A bill filed by Sen. Dan Clodfelter, D-Mecklenburg, states that
documents, papers and recordings are not public records if they are in
"draft form" held solely by their author and hasn't been distributed to
anyone for the author's clerical assistants.
Clodfelter's bill also indicates that the volunteer records of a state
agency or local government are not public records and can't be examined
in most cases. The measure also clarifies that the attorney-client
privilege would bar the inspection of communications between lawyers and
clients who are local governments.
Among other measures filed Wednesday:
• Sens. Tony Rand, D-Cumberland, and Julia Boseman, D-New Hanover, filed
bills that would create a state-run lottery. Boseman's bill would use
profits to pay for local school construction and prescription drugs for
older adults.
• Clodfelter would expand the voluntary public financing for appellate
court judgeships to Council of State races, except for governor and
lieutenant governor. The judicial public financing provides taxpayer
money to candidates in exchange for fund-raising limits.

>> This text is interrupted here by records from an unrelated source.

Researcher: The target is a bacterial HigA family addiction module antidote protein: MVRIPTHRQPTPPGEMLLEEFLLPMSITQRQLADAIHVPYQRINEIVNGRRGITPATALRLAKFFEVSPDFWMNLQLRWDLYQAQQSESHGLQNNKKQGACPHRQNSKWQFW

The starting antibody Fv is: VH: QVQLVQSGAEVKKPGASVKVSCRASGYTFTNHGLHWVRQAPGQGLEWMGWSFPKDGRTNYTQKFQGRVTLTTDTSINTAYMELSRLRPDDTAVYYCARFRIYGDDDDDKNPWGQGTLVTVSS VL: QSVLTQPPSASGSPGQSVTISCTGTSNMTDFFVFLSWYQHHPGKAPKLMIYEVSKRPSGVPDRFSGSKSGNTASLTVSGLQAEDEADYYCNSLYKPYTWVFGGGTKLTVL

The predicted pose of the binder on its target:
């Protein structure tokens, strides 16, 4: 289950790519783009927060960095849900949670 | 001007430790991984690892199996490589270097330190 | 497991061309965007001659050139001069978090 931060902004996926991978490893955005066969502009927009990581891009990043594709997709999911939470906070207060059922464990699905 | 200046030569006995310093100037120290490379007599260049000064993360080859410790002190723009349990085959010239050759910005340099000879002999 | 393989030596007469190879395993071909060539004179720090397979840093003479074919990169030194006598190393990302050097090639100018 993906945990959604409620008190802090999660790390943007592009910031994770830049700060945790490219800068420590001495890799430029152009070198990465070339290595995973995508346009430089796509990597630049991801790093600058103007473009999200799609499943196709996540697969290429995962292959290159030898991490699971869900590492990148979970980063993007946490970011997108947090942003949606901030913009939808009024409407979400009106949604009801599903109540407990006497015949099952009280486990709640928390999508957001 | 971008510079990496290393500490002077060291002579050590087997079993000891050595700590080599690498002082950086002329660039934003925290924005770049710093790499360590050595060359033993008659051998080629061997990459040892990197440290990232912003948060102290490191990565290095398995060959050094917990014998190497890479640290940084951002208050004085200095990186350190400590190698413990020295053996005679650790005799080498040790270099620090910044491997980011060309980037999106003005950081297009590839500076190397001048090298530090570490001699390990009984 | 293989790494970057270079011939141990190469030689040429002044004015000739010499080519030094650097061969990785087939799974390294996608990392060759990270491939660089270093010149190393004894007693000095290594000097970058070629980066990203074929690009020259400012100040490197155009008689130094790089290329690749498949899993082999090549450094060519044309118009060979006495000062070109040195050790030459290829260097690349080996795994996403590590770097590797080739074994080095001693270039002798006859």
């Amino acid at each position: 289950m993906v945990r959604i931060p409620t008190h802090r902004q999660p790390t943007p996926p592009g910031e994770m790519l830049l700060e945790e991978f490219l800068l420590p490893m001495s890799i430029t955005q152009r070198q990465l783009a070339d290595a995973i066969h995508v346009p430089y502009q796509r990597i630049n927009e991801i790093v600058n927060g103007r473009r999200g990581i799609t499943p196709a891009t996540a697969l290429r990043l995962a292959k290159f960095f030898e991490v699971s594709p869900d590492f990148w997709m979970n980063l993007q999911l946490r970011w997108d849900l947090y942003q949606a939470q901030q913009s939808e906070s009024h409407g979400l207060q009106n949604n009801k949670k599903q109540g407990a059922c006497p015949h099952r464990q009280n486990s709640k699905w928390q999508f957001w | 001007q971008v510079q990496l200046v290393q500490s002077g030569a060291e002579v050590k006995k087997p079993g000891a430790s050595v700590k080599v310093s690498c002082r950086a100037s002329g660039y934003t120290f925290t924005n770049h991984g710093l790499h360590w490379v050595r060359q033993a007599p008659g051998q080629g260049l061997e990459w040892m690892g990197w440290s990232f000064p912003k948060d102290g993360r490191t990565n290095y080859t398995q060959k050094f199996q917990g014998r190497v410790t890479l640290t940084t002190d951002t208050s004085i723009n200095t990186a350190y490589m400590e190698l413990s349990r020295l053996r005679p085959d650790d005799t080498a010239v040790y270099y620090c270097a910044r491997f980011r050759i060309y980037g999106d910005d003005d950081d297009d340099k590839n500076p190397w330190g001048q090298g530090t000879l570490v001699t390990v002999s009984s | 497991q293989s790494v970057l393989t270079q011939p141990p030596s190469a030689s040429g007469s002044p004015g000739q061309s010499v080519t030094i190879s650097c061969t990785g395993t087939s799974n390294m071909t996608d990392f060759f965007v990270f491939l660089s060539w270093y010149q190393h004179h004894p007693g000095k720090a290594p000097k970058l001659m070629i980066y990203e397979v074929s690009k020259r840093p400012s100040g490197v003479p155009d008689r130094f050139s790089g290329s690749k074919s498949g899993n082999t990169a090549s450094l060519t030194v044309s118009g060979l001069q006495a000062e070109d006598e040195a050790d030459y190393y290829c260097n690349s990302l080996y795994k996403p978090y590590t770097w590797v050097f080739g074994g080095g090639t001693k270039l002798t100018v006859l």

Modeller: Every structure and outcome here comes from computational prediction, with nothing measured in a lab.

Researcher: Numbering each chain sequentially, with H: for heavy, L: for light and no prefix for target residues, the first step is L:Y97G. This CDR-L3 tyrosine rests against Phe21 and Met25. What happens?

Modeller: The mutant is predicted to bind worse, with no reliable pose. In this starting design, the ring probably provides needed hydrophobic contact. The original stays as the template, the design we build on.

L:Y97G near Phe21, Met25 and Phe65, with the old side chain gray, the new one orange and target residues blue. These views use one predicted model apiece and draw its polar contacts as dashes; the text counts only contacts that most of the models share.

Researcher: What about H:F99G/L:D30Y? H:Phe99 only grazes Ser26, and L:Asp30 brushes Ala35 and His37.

• The cigarette tax would increase from 5 cents a pack to 75 cents a
pack while the counties' share of Medicaid costs would be phased out by
July 2007 in a bill filed by Clodfelter.
• North Carolina residents would have to prove U.S. citizenship or legal
immigration status to receive public assistance programs in a bill filed
by Sen. Hugh Webster, R-Alamance.
• Someone who donates an organ or a part of an organ could receive a
$1,000 tax credit in a bill filed by Sen. Robert Pittenger,
R-Mecklenburg.
• The felony murder rule used by prosecutors in many capital murder
cases would be eliminated if a bill by Sen. Jeanne Lucas, D-Durham,
becomes law.
• North Carolina's official state cat would be the cougar, according to
legislation filed by Sen. Andrew Brock, R-Davie.
• Sen. Don East, R-Surry, wants to remove any limits on the number of
deer that hunters can kill during a hunting season.